Intentó besarlo, de nuevo. Jacques volvió a evadir el roce.
—Te dije que no podía hacer eso... No quisiste escucharme.
De golpe, Cillian sintió un pinchazo en el vientre que le cortó el aire, más por lo inesperado que por la intensidad.
Se llevó la mano a la pequeña herida de espada, aquella que había desaparecido bajo los besos del anfitrión. Se levantó la camisa hasta el lugar indicado y comprobó que volvía a estar en su sitio, casi cicatrizada.

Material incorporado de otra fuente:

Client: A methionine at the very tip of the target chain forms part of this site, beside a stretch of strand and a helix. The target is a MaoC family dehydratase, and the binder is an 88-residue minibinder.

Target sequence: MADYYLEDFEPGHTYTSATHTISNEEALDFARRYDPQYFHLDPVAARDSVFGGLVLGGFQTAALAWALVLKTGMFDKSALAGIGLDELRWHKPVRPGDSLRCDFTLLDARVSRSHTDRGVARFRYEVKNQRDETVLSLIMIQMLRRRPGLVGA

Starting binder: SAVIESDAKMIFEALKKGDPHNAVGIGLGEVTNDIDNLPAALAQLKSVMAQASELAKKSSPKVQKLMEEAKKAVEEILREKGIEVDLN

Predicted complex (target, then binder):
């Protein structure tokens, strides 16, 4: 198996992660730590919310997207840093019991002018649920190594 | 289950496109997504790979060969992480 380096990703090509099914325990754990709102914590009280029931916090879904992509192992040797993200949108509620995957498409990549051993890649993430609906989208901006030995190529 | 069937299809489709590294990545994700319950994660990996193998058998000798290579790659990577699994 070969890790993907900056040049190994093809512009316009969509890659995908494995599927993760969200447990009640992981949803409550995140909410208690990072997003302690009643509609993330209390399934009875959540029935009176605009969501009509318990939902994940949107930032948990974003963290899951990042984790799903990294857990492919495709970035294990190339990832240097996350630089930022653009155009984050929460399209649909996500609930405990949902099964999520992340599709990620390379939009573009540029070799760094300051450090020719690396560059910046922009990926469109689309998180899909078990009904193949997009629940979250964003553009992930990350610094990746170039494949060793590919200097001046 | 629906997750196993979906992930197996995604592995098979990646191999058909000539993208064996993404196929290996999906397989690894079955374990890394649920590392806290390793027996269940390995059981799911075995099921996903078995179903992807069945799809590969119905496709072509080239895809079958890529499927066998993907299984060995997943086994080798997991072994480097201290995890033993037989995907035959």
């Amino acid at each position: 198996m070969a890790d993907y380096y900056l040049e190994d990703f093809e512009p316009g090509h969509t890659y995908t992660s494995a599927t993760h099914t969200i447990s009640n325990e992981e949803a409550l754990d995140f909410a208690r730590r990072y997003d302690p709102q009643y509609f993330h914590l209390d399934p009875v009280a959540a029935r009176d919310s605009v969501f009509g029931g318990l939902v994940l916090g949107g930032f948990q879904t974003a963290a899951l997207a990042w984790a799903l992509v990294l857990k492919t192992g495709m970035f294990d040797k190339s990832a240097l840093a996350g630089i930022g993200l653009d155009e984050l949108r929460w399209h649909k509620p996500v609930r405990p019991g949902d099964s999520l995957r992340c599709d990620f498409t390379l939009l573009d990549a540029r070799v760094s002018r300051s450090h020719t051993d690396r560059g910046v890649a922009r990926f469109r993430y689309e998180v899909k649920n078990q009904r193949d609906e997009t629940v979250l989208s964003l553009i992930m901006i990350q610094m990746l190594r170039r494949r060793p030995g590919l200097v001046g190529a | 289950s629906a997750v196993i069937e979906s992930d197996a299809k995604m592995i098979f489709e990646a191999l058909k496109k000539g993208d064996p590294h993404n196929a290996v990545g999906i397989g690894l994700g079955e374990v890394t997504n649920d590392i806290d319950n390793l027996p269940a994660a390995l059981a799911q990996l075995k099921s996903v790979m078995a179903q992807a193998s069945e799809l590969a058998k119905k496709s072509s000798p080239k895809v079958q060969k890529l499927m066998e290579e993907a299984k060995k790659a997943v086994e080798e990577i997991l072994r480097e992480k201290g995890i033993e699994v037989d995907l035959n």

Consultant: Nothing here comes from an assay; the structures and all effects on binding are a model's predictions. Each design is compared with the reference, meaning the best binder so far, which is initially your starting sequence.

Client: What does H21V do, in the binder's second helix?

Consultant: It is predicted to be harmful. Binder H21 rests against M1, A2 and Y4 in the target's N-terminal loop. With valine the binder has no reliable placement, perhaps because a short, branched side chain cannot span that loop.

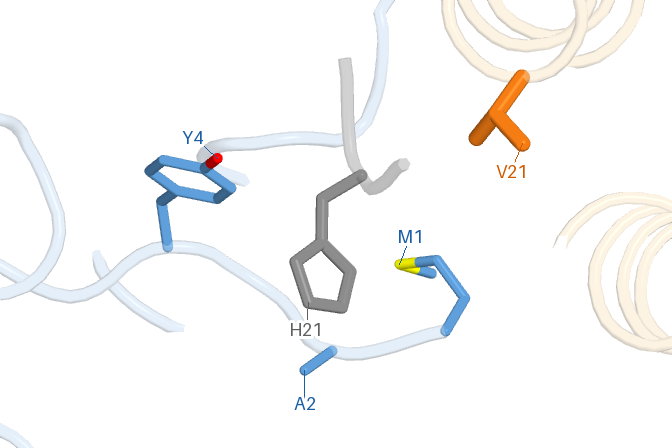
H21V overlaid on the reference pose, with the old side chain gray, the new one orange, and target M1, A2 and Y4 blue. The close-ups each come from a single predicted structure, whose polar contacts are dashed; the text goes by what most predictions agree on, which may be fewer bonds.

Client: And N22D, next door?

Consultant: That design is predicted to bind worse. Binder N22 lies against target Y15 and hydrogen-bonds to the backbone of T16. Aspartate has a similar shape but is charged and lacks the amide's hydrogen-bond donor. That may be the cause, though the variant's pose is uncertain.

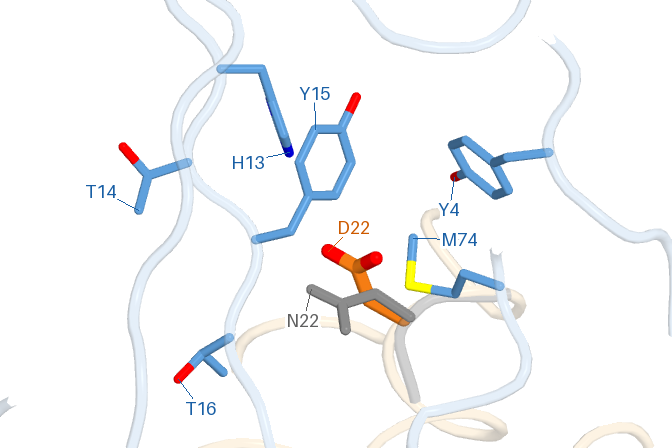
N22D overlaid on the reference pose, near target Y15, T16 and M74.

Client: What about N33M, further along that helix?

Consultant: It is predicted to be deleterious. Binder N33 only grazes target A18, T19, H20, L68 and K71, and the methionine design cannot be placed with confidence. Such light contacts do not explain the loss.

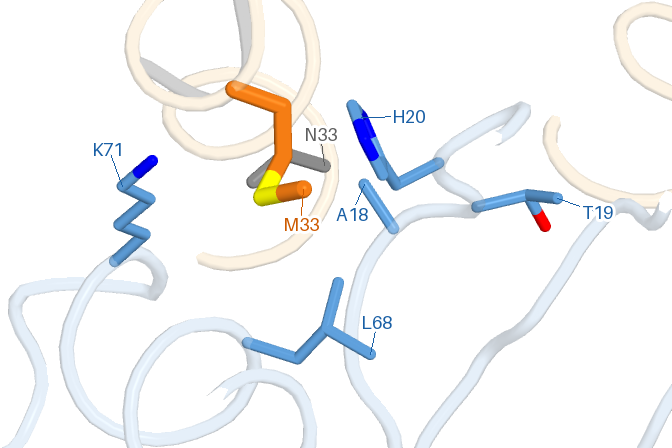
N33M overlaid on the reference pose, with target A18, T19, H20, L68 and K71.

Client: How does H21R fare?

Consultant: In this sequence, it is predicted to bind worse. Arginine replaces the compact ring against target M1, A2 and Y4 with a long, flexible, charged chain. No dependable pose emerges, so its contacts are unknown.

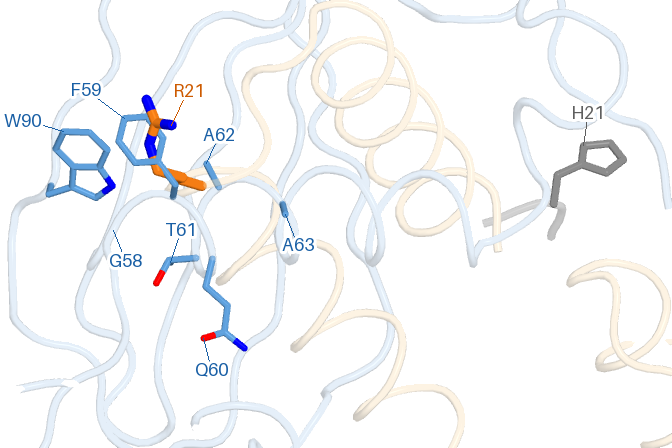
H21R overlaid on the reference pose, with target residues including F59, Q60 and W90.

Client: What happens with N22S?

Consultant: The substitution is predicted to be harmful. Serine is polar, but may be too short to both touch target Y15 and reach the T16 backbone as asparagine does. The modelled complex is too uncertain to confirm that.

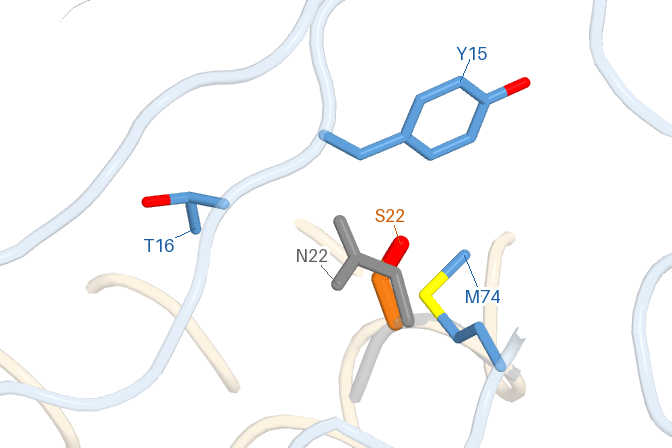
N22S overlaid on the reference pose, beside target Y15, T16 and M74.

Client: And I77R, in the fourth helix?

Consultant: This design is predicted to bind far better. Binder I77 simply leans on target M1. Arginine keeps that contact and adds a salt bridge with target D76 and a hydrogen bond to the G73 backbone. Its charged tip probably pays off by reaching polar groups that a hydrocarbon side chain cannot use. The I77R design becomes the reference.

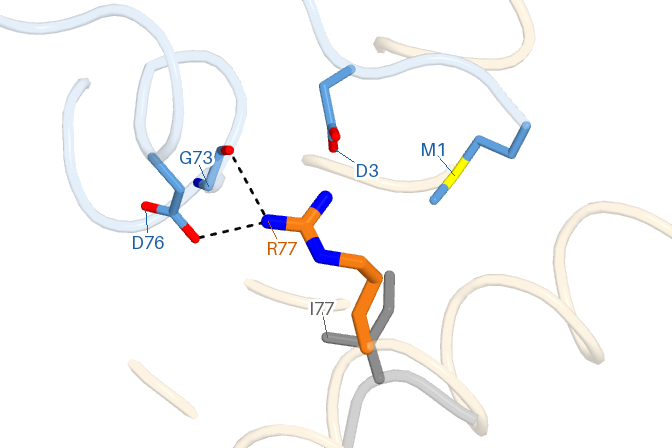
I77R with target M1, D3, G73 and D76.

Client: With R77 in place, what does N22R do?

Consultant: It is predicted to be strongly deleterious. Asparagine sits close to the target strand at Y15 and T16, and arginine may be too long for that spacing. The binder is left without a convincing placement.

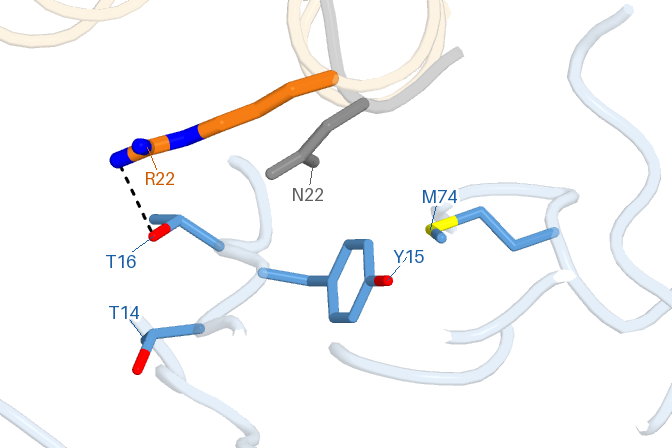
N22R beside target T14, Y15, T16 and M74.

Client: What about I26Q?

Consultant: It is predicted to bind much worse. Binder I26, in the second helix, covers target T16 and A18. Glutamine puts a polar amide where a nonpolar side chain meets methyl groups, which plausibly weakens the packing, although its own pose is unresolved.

DuBois le acarició la marca, y suspiró.
—Sabía que no era grave, solo mantuve a raya el dolor.
Cillian dudó durante unos segundos, después, la realidad cayó sobre él como una losa.
—Elliot...
—Traté de decírtelo, ma belle poete. Pero no me diste opción.
Jacques cerró los ojos y se inclinó sobre él en busca del beso prometido, pero fue Cillian, entonces, el que retrocedió negando con la cabeza una y otra vez.
—No... No... No es verdad...
—Lo siento, Cillian...
El poeta trastabilló con algo y casi cayó de espaldas. Las lágrimas ya ardían en las retinas y una mano invisible le apretujaba el corazón. Echó a correr.
Necesitaba ver a su amigo.
Nota de autora:
¡Buenas tardes! Intentaré colgar la segunda parte mañana o pasado. Según lo que me lleve la corrección. De hecho, es posible que de aquí al cierre del segundo libro (que está a la vuelta de la esquina) aumente las actualizaciones. No prometo nada.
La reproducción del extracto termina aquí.